Part of a writing exercise thingy:

 

You hate food balloons.  Anything with a tough skin over a mushy middle.  Peaches are okay.  The skin isn’t thick enough to conceal rot.  You know where you are with a peach.  But grapes, most grapes are horrible.  You can’t just pop a grape into your mouth.  That’s just disgusting:  until it’s too late, you can’t tell whether the grape’s going to be rotten or not.  There’s a thin blade between optimal grape eating time, and rotten grape time, and you can’t always tell with your fingers when it is.   You don’t eat the mushy ones, of course.  But grapes rot from the stem out, so sometimes they still feel firm when really they’re falling apart.  Pop one straight into your mouth, and you get a mouth of rotting sweetness that makes you gag.  No matter how carefully you feel for dry stems or search for a wet brown ring around them, you’re going to end up eating a couple of rotten grapes in every bunch.  So you avoid grapes.  The risk is too much, the reward too little.

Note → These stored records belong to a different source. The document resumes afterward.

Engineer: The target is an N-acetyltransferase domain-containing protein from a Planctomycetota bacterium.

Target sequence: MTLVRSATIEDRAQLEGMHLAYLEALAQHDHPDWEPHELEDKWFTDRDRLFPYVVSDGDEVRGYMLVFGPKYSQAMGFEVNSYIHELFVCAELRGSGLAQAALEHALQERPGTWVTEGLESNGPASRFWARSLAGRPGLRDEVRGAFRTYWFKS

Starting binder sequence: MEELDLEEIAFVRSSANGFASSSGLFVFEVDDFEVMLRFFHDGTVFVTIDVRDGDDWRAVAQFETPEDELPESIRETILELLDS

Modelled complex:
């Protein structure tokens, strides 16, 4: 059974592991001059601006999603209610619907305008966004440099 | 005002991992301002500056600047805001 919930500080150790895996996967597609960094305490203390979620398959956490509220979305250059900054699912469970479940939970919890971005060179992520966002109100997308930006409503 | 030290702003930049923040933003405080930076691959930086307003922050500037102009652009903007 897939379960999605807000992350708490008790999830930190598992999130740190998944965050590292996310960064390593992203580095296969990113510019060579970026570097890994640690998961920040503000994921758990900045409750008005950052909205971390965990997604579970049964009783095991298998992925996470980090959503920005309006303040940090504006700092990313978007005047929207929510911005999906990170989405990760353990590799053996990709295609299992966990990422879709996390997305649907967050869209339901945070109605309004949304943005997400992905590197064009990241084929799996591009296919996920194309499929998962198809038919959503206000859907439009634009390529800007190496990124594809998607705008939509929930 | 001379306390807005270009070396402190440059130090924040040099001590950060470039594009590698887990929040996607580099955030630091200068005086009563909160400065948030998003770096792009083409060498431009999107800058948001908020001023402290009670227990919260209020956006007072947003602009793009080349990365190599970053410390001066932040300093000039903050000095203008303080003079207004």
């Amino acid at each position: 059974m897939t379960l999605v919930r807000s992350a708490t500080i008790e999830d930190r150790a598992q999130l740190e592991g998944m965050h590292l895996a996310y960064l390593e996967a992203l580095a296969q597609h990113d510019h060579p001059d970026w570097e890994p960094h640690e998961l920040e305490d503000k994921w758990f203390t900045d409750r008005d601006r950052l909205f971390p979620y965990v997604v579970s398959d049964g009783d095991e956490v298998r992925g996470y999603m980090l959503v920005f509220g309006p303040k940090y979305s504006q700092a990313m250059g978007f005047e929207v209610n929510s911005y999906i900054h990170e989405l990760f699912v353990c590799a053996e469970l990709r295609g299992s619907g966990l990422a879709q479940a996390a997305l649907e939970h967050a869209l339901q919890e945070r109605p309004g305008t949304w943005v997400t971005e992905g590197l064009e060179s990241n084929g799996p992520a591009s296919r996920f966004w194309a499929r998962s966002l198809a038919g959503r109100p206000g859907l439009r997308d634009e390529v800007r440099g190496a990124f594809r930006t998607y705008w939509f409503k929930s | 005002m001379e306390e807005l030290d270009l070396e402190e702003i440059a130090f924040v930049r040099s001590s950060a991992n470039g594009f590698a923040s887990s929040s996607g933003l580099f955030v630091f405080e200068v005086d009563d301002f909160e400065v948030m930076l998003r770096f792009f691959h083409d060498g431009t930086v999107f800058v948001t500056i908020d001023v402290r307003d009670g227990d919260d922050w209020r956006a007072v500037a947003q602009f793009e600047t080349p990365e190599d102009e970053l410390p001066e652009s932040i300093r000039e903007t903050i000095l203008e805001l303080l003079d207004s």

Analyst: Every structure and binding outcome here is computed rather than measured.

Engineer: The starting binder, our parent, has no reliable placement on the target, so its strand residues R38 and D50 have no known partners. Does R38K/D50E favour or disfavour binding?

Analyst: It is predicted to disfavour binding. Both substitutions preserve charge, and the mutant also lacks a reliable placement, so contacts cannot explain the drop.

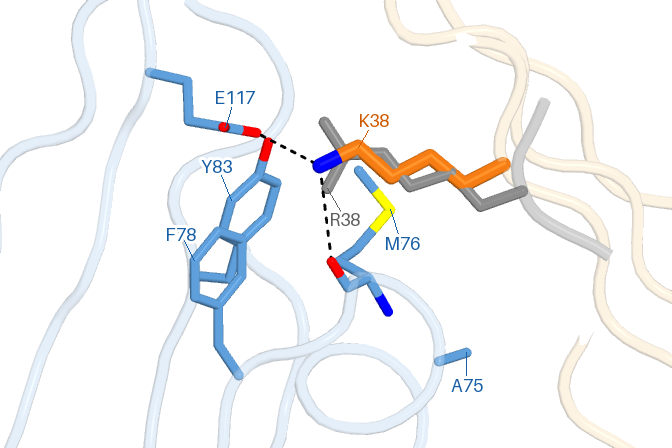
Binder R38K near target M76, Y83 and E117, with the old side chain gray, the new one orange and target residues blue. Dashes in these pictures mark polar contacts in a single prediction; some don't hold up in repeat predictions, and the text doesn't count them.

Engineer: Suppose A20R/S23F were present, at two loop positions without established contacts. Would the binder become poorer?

Cherry tomatoes are pretty touchy, too.   But you like tomatoes more, so you risk it: you cut them in half first, of course, and check the yellow seeds and the white flesh and the watery, pale insides and think about how it’s too bad that most tomatoes aren’t allowed to get really ripe.  But of course that’s a risk, too.  It’s one thing to say you’re serving tomatoes, and it’s another to serve the perfect tomato, and you get most of the reward, as a restauranteur, from just saying you’re serving tomatoes and not actually serving good ones.   Serving good tomatoes is too high a risk that a customer’s going to bite into rot.  You can lose your shirt chasing the perfect tomato.

But then there are cherries.

You don’t buy cherries when they’re expensive.  There just isn’t any point.  When they’re cheap you buy a lot of them.  The first few batches are too sour.  Underripe.   You bite down on them with your upper teeth at the edge of the stem so that your incisors sheer down the side of the pit.   Cherry pit poison scrapes onto your teeth and you like it.  You bite off half the cherry, eat it, then use your teeth to bite the pit out of the other half.  There’s juice on your fingers, it’s staining under your fingernails.  With the really ripe ones you find stray dots of juice like blood spatter at a crime scene.  Then, like a magic trick, you spit out the pit at the same time you eat the other half of the cherry.  A switcheroo.   And toss the pit away into the trash while you swallow.

Cherries rot from the inside out.  At least, the ones you trick yoursel into eating. The rot that lies along the pit tastes dry and tannic, like mummy flesh, and you can fool yourself into eating two or three before you have to stop, because your body is in revulsion of your betrayal.  Poison.   You’re eating poison, you know.  If you don’t stop this instant I will vomit this back up, I don’t care that you’d need to eat a ton of these in order to be in actual danger, young lady, I’ve had enough of this…

Then you retch.

And that’s the end of the cherry season, and you’re back to hating all food balloons, everywhere, except the ones like ikura eggs that go crunch between your teeth.  Even orange slices are iffy sometimes.  But that glorious cherry season.  Every year.  You push it as far as you can go.  To the point of feeling the rotten cherry slide back up your throat.